This article designs two parallel subgradient-like extragradient algorithms with inertial effect for resolving a pair of variational inequality and fixed point problems (VIFPPs) in uniformly smooth and p-uniformly convex Banach space E. Here two variational inequality problems (VIPs) involve two uniformly continuous pseudomonotone operators and two fixed point problems implicate two uniformly continuous Bregman relatively asymptotically nonexpansive mappings. Moreover, each algorithm consists of two parts which are of symmetric structure mutually. With the help of appropriate registrations, it is proven that the sequences generated by the suggested algorithms converge weakly and strongly to a solution of this pair of VIFPPs, respectively. Lastly, an illustrative instance is furnished to check the implementability and applicability of the proposed approaches.

The structure of the article is described as follows: Section 2 releases certain terminologies and preliminary results for later applications. Section 3 is focused on discussing the convergence of the suggested algorithms. In Section 4, the major outcomes are utilized to deal with the CFPP and VIPs in an illustrative instance. Our results improve and develop the revelent ones obtained previously in [15, 27, 31].

Let ($E,\parallel ·\parallel$) be a real Banach space, whose dual is denoted by $E^{*}$. We use the $y_n\to y$ and $y_n\rightharpoonup y$ to represent the strong and weak convergence of $\left\{y_n\right\}$ to $y\in E$, respectively. Moreover, the set of weak cluster points of $\left\{y_n\right\}$ is denoted by ${\omega }_w\left(y_n\right)$, i.e., ${\omega }_w\left(y_n\right)=\{y^{†}\in E:y_{n_k}\rightharpoonup y^{†}\mathrm{for}\mathrm{some}\left\{y_{n_k}\right\}\subset \left\{y_n\right\}\}$. Let $U=\{y\in E:\parallel y\parallel =1\}$ and $1<q\le 2\le p$ with $\frac{1}{p}+\frac{1}{q}=1$. A Banach space E is referred to as being strictly convex if for each $y,x\in U$ with $y\ne x$, one has $\parallel y+x\parallel /2<1$. E is referred to as being uniformly convex if $\forall \varsigma \in (0,2]$, $\exists \delta >0$ s.t. $\forall y,x\in U$ with $\parallel y-x\parallel \ge \varsigma$, one has $\parallel y+x\parallel /2\le 1-\delta$. It is known that a uniformly convex Banach space is reflexive and strictly convex. The modulus of convexity of E is the function $\delta :[0,2]\to [0,1]$ defined by $\delta \left(\varsigma \right)=inf\{1-\parallel y+x\parallel /2:y,x\in U\mathrm{with}\parallel y-x\parallel \ge \varsigma \}$. It is also known that E is uniformly convex if and only if $\delta \left(\varsigma \right)>0\forall \varsigma \in (0,2]$. Moreover, E is referred to as being p-uniformly convex if $\exists c>0$ s.t. $\delta \left(\varsigma \right)\ge c{\varsigma }^p$ for $0\le \varsigma \le 2$.

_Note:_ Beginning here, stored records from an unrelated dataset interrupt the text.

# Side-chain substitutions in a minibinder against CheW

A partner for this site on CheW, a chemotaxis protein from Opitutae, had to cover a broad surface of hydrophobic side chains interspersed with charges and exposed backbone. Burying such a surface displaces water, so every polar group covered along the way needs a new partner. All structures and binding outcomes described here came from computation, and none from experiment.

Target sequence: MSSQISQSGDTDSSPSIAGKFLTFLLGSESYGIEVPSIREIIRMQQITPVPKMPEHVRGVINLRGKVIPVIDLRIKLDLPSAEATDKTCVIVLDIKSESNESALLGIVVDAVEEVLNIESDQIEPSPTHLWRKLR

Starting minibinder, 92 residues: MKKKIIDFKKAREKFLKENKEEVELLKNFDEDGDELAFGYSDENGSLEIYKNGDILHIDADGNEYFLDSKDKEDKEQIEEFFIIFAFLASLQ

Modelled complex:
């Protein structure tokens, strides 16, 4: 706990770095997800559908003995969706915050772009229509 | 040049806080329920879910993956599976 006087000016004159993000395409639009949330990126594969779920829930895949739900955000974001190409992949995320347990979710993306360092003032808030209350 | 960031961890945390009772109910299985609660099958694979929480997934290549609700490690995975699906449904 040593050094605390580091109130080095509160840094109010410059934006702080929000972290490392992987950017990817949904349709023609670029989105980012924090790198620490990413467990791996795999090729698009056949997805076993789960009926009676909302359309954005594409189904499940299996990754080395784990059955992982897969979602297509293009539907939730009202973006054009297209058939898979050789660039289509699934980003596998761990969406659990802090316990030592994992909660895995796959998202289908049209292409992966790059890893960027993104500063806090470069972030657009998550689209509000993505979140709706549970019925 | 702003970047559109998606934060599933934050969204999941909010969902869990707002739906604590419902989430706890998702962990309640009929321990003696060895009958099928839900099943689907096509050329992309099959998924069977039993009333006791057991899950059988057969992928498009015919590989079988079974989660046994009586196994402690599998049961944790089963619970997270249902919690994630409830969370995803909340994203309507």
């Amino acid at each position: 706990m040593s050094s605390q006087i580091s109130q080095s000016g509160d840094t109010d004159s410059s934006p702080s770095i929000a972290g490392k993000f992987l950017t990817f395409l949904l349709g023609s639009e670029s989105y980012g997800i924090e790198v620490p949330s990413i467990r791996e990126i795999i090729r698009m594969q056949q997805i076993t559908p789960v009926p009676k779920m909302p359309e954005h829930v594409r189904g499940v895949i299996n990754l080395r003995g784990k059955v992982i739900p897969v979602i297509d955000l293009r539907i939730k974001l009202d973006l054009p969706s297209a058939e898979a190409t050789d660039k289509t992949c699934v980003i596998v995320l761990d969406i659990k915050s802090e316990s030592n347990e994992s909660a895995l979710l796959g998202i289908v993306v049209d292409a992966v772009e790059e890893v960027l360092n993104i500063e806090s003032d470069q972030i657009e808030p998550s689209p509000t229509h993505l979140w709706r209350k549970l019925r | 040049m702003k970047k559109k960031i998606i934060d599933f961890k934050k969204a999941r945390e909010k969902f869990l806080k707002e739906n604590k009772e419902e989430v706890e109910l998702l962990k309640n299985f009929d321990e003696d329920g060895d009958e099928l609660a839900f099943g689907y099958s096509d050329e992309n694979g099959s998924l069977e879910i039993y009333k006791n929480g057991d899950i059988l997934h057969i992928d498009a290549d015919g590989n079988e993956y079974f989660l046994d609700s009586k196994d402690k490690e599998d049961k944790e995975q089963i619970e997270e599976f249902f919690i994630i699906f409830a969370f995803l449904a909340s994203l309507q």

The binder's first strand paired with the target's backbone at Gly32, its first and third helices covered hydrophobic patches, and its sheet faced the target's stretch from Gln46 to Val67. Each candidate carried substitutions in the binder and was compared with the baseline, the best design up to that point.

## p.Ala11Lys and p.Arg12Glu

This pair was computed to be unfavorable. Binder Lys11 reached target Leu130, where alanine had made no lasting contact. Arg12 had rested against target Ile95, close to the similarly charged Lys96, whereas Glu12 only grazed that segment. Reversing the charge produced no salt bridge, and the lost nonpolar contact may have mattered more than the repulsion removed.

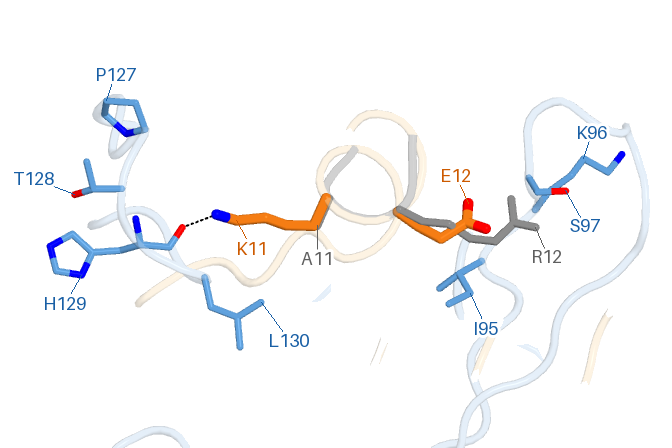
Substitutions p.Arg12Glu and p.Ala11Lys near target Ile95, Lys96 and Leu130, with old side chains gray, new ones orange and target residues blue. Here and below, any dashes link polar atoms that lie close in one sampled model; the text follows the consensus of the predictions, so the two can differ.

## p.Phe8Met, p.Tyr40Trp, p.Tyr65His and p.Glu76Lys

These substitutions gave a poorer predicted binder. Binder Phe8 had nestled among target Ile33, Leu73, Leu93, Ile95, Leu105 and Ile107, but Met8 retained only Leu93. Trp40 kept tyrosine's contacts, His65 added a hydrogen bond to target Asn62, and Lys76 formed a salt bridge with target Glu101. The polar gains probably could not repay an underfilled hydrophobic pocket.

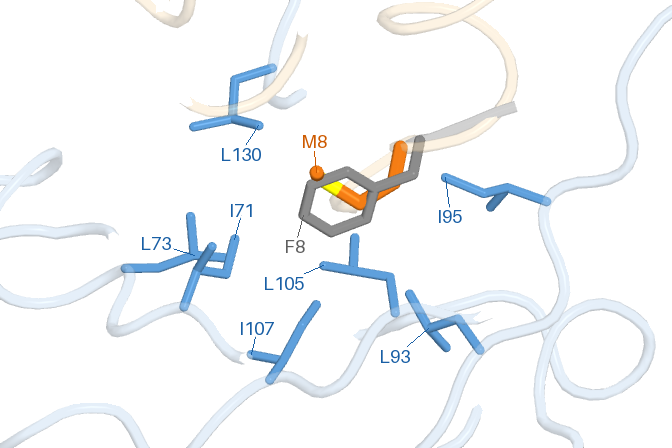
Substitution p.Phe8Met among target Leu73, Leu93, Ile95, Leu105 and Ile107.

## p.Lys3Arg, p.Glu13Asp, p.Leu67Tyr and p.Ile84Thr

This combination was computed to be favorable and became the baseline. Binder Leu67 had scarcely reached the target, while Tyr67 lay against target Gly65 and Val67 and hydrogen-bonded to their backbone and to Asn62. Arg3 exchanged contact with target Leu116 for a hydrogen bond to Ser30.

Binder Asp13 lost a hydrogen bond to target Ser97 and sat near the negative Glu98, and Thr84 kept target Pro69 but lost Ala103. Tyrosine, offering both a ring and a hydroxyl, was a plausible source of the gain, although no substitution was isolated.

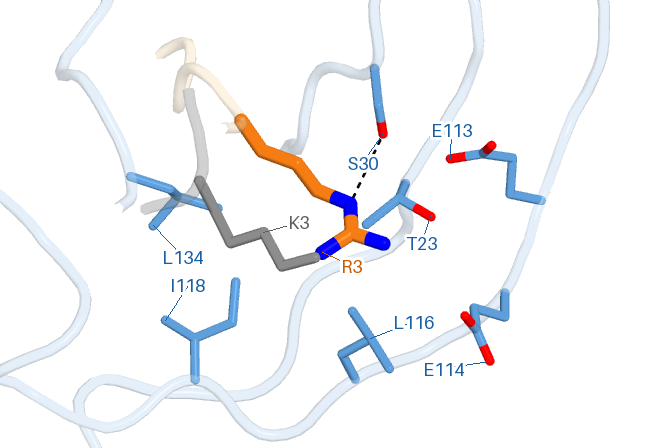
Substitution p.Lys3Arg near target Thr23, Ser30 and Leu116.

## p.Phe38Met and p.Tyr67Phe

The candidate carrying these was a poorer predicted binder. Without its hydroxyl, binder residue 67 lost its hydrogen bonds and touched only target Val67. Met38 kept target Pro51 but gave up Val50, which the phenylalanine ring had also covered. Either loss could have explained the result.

The nonnegative function ${\rho }_E(·)$ on $[0,\infty )$ is called the modulus of smoothness of E if ${\rho }_E\left(\varsigma \right):=sup\left\{\right(\parallel y+\varsigma x\parallel +\parallel y-\varsigma x\parallel )/2-1:y,x\in U\}\forall \varsigma \in [0,\infty )$. E is said to be uniformly smooth if ${lim}_{\varsigma \to 0}{\rho }_E\left(\varsigma \right)/\varsigma =0$, and q-uniformly smooth if $\exists C_q>0$ s.t. ${\rho }_E\left(\varsigma \right)\le C_q{\varsigma }^q\forall \varsigma >0$. Recall that E is of p-uniform convexity iff $E^{*}$ is of q-uniform smoothness; see e.g., [32] for more details. Putting $B(0,r)=\{y\in E:\parallel y\parallel \le r\}$ for each $r>0$, we say that $f:E\to \mathbf{R}$ is uniformly convex on bounded sets (see [31]) if ${\rho }_r\left(\varsigma \right)>0\forall r,\varsigma >0$, where ${\rho }_r\left(\varsigma \right):[0,\infty )\to [0,\infty ]$ is specified below

The ${\rho }_r$ is known as the gauge function of f with uniform convexity. It is clear that the gauge ${\rho }_r$ is nondecreasing.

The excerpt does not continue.